#### Work to complete
Whenever the word "with" turns up in a line of the data below, copy that line.

Saved entries:
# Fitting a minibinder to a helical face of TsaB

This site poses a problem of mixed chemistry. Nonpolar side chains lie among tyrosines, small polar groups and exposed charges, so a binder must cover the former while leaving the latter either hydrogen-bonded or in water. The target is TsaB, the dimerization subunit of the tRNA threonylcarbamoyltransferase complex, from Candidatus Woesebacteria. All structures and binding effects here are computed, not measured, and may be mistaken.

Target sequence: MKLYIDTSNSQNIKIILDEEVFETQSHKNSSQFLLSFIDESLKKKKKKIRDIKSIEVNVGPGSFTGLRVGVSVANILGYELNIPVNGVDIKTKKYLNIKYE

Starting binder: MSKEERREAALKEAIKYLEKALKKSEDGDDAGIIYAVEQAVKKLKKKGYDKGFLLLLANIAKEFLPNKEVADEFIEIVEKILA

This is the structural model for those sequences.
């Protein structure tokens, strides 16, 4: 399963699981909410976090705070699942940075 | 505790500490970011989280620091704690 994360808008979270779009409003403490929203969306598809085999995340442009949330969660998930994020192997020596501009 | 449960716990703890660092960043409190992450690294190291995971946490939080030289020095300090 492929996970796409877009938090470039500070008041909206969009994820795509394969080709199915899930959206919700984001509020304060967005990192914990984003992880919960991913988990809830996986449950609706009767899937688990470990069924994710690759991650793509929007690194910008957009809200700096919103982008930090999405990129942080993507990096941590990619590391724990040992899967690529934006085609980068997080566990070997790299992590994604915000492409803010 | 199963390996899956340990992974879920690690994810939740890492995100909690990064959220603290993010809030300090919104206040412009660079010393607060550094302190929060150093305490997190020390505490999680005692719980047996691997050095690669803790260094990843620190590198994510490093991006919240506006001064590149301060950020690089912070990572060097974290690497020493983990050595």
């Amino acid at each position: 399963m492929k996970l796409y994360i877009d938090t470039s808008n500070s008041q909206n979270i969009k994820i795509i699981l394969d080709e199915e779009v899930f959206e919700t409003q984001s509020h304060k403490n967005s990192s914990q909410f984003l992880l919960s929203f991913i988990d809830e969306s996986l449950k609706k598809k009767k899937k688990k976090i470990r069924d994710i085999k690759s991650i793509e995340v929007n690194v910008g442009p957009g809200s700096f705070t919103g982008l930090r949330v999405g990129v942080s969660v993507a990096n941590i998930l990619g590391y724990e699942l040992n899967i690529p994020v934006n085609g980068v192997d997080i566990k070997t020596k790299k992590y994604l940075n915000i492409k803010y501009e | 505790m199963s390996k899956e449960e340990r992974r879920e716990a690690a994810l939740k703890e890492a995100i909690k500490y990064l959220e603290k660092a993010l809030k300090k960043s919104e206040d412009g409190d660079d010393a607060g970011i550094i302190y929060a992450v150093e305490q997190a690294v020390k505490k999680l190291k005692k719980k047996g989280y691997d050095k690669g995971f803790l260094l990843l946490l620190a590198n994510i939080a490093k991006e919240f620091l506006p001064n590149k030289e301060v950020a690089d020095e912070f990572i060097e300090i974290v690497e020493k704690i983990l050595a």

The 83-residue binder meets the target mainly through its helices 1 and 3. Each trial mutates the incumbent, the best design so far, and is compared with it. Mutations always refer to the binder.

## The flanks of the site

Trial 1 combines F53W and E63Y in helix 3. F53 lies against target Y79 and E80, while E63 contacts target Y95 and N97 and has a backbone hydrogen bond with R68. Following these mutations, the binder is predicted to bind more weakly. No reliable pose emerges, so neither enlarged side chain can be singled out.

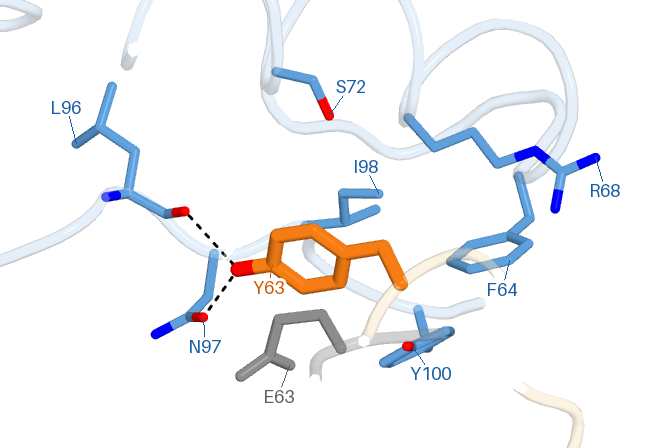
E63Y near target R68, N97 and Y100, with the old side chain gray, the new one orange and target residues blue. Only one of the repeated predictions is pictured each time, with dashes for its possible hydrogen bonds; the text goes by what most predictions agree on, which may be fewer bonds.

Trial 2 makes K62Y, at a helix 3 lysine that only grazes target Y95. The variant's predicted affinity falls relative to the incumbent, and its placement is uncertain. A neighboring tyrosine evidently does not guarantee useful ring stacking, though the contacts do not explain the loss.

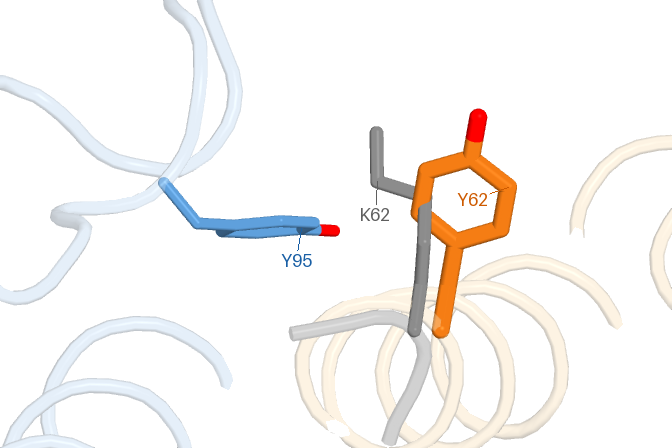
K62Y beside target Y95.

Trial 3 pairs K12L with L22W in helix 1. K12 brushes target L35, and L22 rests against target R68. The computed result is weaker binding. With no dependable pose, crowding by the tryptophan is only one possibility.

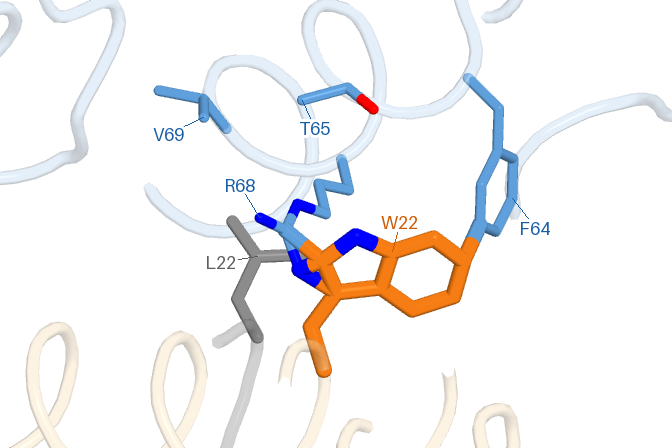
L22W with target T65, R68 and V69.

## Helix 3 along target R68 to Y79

#### Result of the exercise
The 83-residue binder meets the target mainly through its helices 1 and 3. Each trial mutates the incumbent, the best design so far, and is compared with it. Mutations always refer to the binder.
Trial 1 combines F53W and E63Y in helix 3. F53 lies against target Y79 and E80, while E63 contacts target Y95 and N97 and has a backbone hydrogen bond with R68. Following these mutations, the binder is predicted to bind more weakly. No reliable pose emerges, so neither enlarged side chain can be singled out.
E63Y near target R68, N97 and Y100, with the old side chain gray, the new one orange and target residues blue. Only one of the repeated predictions is pictured each time, with dashes for its possible hydrogen bonds; the text goes by what most predictions agree on, which may be fewer bonds.
Trial 3 pairs K12L with L22W in helix 1. K12 brushes target L35, and L22 rests against target R68. The computed result is weaker binding. With no dependable pose, crowding by the tryptophan is only one possibility.
L22W with target T65, R68 and V69.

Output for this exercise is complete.